All this has shown up in the performance. At the end of the second quarter of fiscal 2014, NetApp had cash on the books to the tune of $5.27 billion and was second in terms of market cap after EMC, the leader in storage solutions.

Open door policy One of the key things that Western style management teaches is how to deal with disagreements.

NetApp is building it amongst Indian employees but admits that the going is not easy.

The word ‘values’ is oft used but not always understood.

“I was partly aware of this (values) but once I was onboard, I got to understand the meaning of this fully after a few months in the company,” says a mid-level executive in the company who works on futuristic storage technologies.

As an example, he cites disagreements with his manager who had certain fixed ideas on what has worked in the past and was reasoning that rationale with growth numbers. “What worked in the past need not work in the future” says this employee.

Senior managers are increasingly realising the relevance of this concept.

“I do not have a cabin of my own and, in meetings, I am the switchboard that connects different thoughts,” explains Valluri.

Employees seem to appreciate this.

“I am a recent joinee but I have personally been appreciated for bringing a fresh perspective and challenging ideas and people always make it a point to highlight your good work through callouts in meetings or just while chatting,” says Philips Ranjit, Director, System Integrators, NetApp.

To be fair, other firms have similar policies, too. For example, Citrix CEO Mark Templeton does not have a cabin of his own and adopts the switchboard strategy to deal with employees.

So does Aarif Aziz, GE India Technology Centre GM, and Maclean Raphael, Executive Director - HR, India & Sri Lanka at 3M.

NetApp’s VP, Tom Mendonza, personally calls employees on the phone and thanks them when they do a particularly good job.

“Doing the simple things right, such as listening to employee concerns and providing them with intangible benefits at work, is a huge differentiator at a time when most companies are struggling with top-line growth,” says Simran Oberoi, HR specialist at SHRM India.

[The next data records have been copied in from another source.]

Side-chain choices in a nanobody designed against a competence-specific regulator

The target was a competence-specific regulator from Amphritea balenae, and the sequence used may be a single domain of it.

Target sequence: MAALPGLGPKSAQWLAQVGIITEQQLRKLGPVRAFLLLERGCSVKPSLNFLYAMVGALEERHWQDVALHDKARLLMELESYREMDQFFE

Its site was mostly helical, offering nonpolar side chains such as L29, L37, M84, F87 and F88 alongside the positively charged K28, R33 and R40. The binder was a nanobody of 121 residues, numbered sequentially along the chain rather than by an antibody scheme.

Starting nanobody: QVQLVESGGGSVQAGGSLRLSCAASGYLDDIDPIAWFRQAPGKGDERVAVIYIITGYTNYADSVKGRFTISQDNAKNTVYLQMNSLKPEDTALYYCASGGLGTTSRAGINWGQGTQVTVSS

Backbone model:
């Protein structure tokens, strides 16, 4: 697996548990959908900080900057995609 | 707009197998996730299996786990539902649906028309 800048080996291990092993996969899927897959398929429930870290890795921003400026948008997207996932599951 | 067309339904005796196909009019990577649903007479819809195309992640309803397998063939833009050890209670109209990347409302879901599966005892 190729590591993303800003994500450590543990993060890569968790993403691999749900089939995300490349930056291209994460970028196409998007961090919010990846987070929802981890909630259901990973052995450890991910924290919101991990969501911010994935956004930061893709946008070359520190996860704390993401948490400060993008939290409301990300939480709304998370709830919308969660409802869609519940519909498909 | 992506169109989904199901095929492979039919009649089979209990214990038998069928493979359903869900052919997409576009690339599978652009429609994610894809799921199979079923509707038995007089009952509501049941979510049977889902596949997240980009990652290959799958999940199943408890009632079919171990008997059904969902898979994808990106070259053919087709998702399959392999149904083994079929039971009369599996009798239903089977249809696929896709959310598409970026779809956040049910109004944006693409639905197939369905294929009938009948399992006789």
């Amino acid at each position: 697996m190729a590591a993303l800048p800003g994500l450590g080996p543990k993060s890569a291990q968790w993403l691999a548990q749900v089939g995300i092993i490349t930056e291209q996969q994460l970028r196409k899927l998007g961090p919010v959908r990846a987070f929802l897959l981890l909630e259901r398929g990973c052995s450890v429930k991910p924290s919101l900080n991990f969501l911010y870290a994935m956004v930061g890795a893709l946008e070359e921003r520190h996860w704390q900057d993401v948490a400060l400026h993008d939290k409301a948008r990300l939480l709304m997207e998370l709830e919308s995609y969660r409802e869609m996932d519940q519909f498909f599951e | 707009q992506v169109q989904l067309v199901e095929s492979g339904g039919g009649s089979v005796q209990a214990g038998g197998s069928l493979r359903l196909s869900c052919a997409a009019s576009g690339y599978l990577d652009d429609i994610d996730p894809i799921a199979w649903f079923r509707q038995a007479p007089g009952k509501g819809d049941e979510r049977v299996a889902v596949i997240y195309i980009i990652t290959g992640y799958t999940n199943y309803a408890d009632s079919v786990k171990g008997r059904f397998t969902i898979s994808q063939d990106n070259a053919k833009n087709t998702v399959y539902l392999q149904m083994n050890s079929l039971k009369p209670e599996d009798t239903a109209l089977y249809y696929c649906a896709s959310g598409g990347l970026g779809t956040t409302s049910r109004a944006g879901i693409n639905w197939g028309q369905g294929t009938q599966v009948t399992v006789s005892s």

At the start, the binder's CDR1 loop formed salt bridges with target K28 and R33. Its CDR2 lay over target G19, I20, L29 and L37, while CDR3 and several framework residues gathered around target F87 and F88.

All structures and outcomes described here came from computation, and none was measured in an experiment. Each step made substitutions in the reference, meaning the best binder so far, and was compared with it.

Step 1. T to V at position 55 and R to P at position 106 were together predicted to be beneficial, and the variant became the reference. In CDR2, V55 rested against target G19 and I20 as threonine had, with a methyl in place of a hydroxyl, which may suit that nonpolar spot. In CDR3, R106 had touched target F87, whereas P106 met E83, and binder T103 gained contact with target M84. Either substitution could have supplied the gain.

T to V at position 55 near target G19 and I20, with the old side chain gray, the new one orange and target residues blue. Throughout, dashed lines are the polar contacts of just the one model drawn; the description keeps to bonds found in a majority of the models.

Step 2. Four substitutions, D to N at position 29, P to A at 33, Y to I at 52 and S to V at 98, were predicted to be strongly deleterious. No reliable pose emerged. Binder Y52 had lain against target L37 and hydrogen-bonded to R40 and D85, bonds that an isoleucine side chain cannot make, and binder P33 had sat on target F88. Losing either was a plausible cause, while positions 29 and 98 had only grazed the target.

Measuring metrics A lot of what corporates do to motivate employees has a strong business sense embedded in it.

Industry watchers feel a lot of Indian companies and MNCs do not walk the talk when it comes to employee retention, motivation or innovation and all this has resulted in the country not quickly moving up the value chain.

“Companies have not been measuring performance of employees in a holistic way and have been using outdated HR measurement systems,” says Vasu Saksena, CEO, MeriTrac, an employee measurement and assessment company. This is also reflected in the constant struggle by academia and bodies like National Skills Development Council (NSDC) to get engineers employable in quick time.

MeriTrac estimates the cost of getting new talent up to speed can cost a company anywhere around ₹20 lakh.

To achieve this, there is the usual work-out-of-home policies, beer bashes, spot bonuses, buddy systems (for new employees) and innovation challenges, among other perks.

Unlike buddy systems in other companies, at NetApp, it is not seen as a chore and is a part of the company’s values, says an employee who has also worked with Oracle and EMC. (In a buddy system, two people, or buddies, operate as a single unit. The aim is to help and monitor each other.)

NetApp makes it clear that it does not want employees who expect to be pampered, and that it does not want a generation that believes it is entitled to a work atmosphere that resembles a college dorm.

“If you are looking for things to pamper yourself, join another company,” says Valluri.

Here it is about work and life balance that goes beyond lip service.